Scientific and medical impact
By applying multi-omics to a large allo-HSCT cohort, this project will advance our understanding of relapse mechanisms and the graft-versus-leukemia effect. It will capture the complexity of post-transplant immune responses and may uncover novel biological processes relevant not only to hematologic malignancies but also to solid tumors. The medical impact will be substantial: tailoring therapeutic strategies to relapse risk with direct benefits for patients.
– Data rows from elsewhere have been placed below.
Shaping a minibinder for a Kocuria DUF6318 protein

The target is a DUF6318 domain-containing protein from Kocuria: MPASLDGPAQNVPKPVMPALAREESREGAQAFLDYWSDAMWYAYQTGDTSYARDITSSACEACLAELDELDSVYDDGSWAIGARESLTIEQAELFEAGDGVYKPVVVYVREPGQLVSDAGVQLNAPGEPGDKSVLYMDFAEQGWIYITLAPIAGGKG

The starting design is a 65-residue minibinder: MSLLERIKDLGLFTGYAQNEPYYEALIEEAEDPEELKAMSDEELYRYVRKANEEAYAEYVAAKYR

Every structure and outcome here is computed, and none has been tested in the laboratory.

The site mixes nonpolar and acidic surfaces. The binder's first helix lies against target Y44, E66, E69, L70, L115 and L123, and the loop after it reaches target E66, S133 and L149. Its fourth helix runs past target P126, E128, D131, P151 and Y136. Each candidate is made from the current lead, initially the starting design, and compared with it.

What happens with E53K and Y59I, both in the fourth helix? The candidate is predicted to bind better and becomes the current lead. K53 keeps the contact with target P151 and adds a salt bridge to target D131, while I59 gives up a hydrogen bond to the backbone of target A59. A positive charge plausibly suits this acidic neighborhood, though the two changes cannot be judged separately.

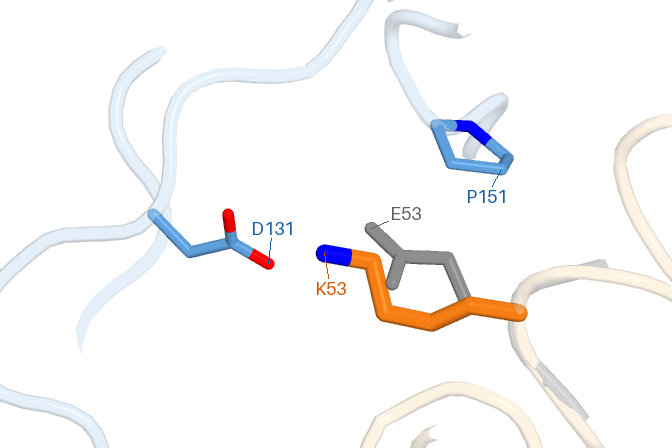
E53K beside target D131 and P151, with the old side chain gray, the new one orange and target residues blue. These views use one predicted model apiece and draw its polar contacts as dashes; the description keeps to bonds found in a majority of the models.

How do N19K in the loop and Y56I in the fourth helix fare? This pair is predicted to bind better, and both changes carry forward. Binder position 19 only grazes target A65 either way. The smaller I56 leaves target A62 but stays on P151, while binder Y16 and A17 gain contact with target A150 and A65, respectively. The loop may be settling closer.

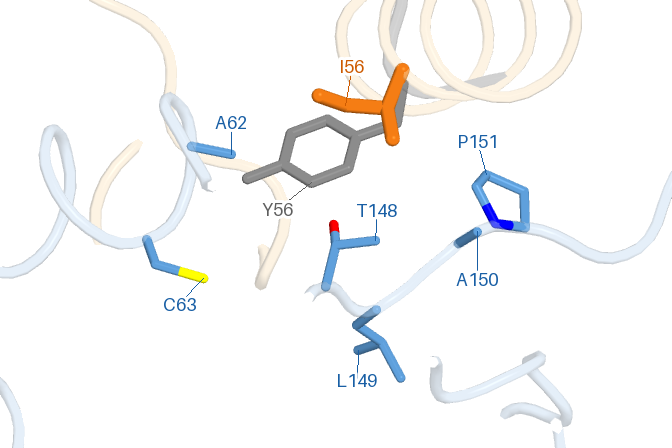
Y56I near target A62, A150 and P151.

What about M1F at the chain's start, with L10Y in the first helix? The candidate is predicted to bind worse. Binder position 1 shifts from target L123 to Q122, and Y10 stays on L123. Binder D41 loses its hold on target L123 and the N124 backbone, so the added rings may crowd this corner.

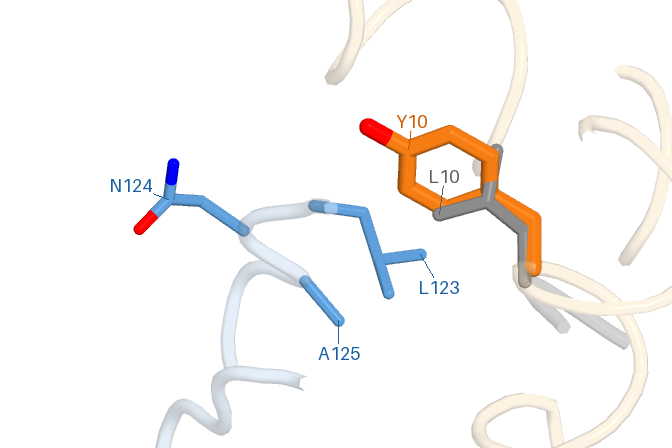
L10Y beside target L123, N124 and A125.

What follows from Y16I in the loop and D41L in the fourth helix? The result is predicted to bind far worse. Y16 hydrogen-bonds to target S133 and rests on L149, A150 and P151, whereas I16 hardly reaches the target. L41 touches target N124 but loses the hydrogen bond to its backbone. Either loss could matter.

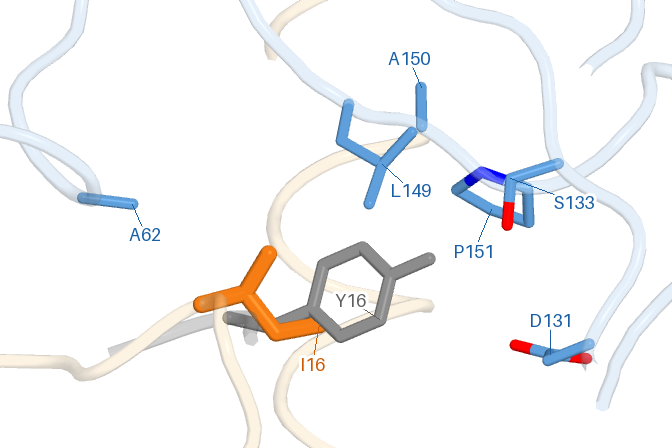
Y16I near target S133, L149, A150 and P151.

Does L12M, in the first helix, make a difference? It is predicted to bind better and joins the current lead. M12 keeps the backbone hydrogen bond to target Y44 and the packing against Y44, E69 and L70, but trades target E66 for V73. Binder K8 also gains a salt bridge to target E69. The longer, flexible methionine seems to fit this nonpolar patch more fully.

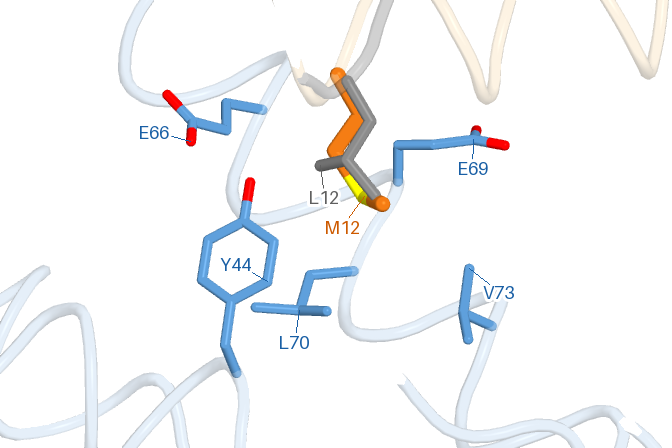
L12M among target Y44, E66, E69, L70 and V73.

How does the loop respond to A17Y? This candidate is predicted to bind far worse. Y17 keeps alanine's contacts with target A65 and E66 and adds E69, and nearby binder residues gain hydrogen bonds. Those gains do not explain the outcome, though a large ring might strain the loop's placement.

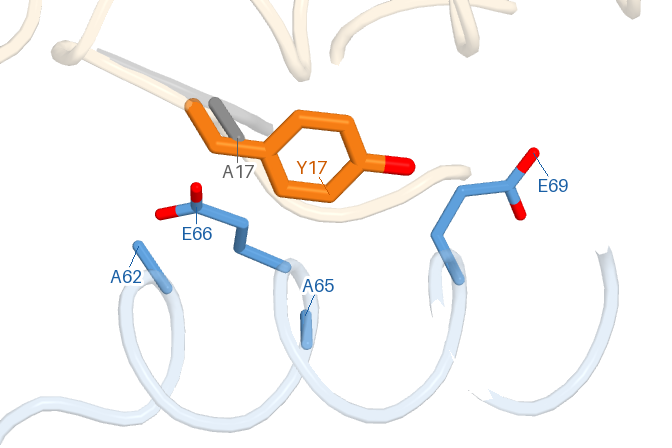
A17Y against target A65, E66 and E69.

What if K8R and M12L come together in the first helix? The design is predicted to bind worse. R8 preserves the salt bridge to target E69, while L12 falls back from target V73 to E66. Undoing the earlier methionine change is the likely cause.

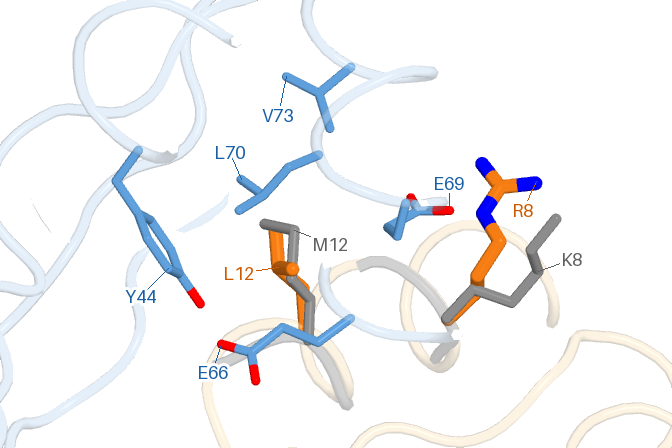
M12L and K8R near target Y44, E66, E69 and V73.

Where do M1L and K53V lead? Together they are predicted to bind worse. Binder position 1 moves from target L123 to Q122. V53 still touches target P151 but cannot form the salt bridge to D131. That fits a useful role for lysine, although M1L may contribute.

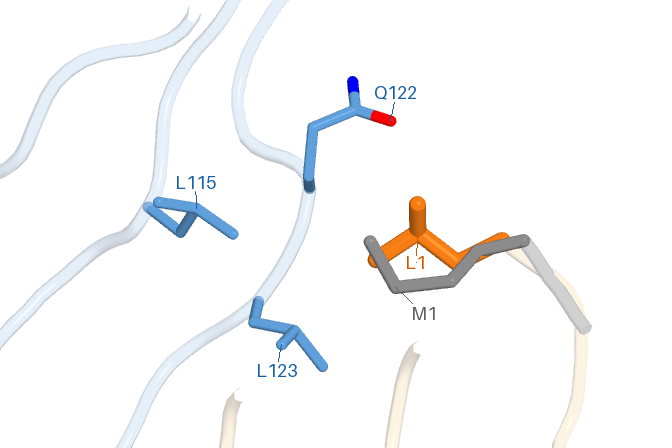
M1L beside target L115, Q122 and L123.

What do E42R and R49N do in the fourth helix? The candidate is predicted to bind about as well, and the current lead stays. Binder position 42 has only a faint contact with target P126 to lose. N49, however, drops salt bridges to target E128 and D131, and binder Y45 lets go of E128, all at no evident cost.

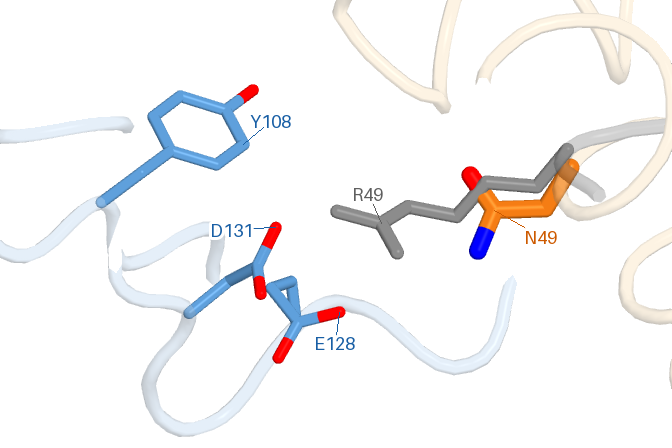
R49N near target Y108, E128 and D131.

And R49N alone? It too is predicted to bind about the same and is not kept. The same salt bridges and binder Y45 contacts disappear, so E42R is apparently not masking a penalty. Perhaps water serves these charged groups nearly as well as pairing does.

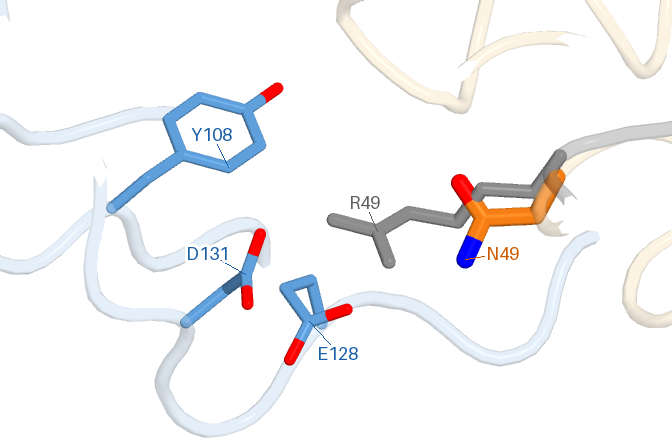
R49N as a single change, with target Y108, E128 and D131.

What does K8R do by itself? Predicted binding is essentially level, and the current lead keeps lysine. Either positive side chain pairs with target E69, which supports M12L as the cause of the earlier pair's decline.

The project will produce high-impact publications and patents, notably for the relapse prediction simulator. A consortium agreement will define intellectual property sharing and pathways for industrial valorization. Furthermore, the success of the project will strengthen the scientific and commercial positioning of Artelys Knitro, promoting its adoption in the medical field.

Scientific background
Allogeneic hematopoietic stem cell transplantation (alloHSCT) is the first cellular immunotherapy developed to cure hematologic malignancies. It is based on the anti-tumor allo-immune response (graft versus tumor effect) induced by the donor immune system also transferred during the transplant process. Despite its efficiency, hematologic malignancies relapse accounts for half of deceases and to date, no biomarker allow to predict whose patient will relapse after allogeneic HSCT and to identify these patients early before relapse. Traditional statistical methods used for biomarker identifications are limited, mostly by their parametric nature, and could benefit from advanced machine learning and optimization techniques to select relevant variables and link them to the relapsing process. This unmet medical need is of critical importance to improve prognosis of patients who are currently treated for a hematologic cancer with allo-HSCT and to adapt their treatment before relapse.

Hypothesis
Here, we assume that integration of clinical data with immune and metabolic variables could provide metadata for a mathematical model to predict relapse occurrence.

Aims
To characterize circulating immune subsets and metabolome in the donor and to compare them at 3 months and one year after transplantation in patients with or without relapse
To build a calibrated stochastic simulator for the relapsing process, accounting for post-transplant events and integrating clinical data with immune and metabolic variables.

Methodology
This project will rely on a multicentric cohort of 369 patients who received an alloHSCT. We will use mass cytometry and mass spectrometry to decipher circulating immune subsets and metabolites associated with relapse and other post-transplantation events. We will then create a simulator that model the dynamics of post-transplant events to identify relevant biomarkers using advanced optimization techniques and to generate a tool to predict relapse after alloHSCT. Validation in animal model will finally help to identify relevant new therapeutic targets.

Expected results and impact
This project will use data from an already constituted large cohort of patients to develop a machine learning tool for clinicians to estimate the probability of relapse based on various clinical and immune-metabolic data.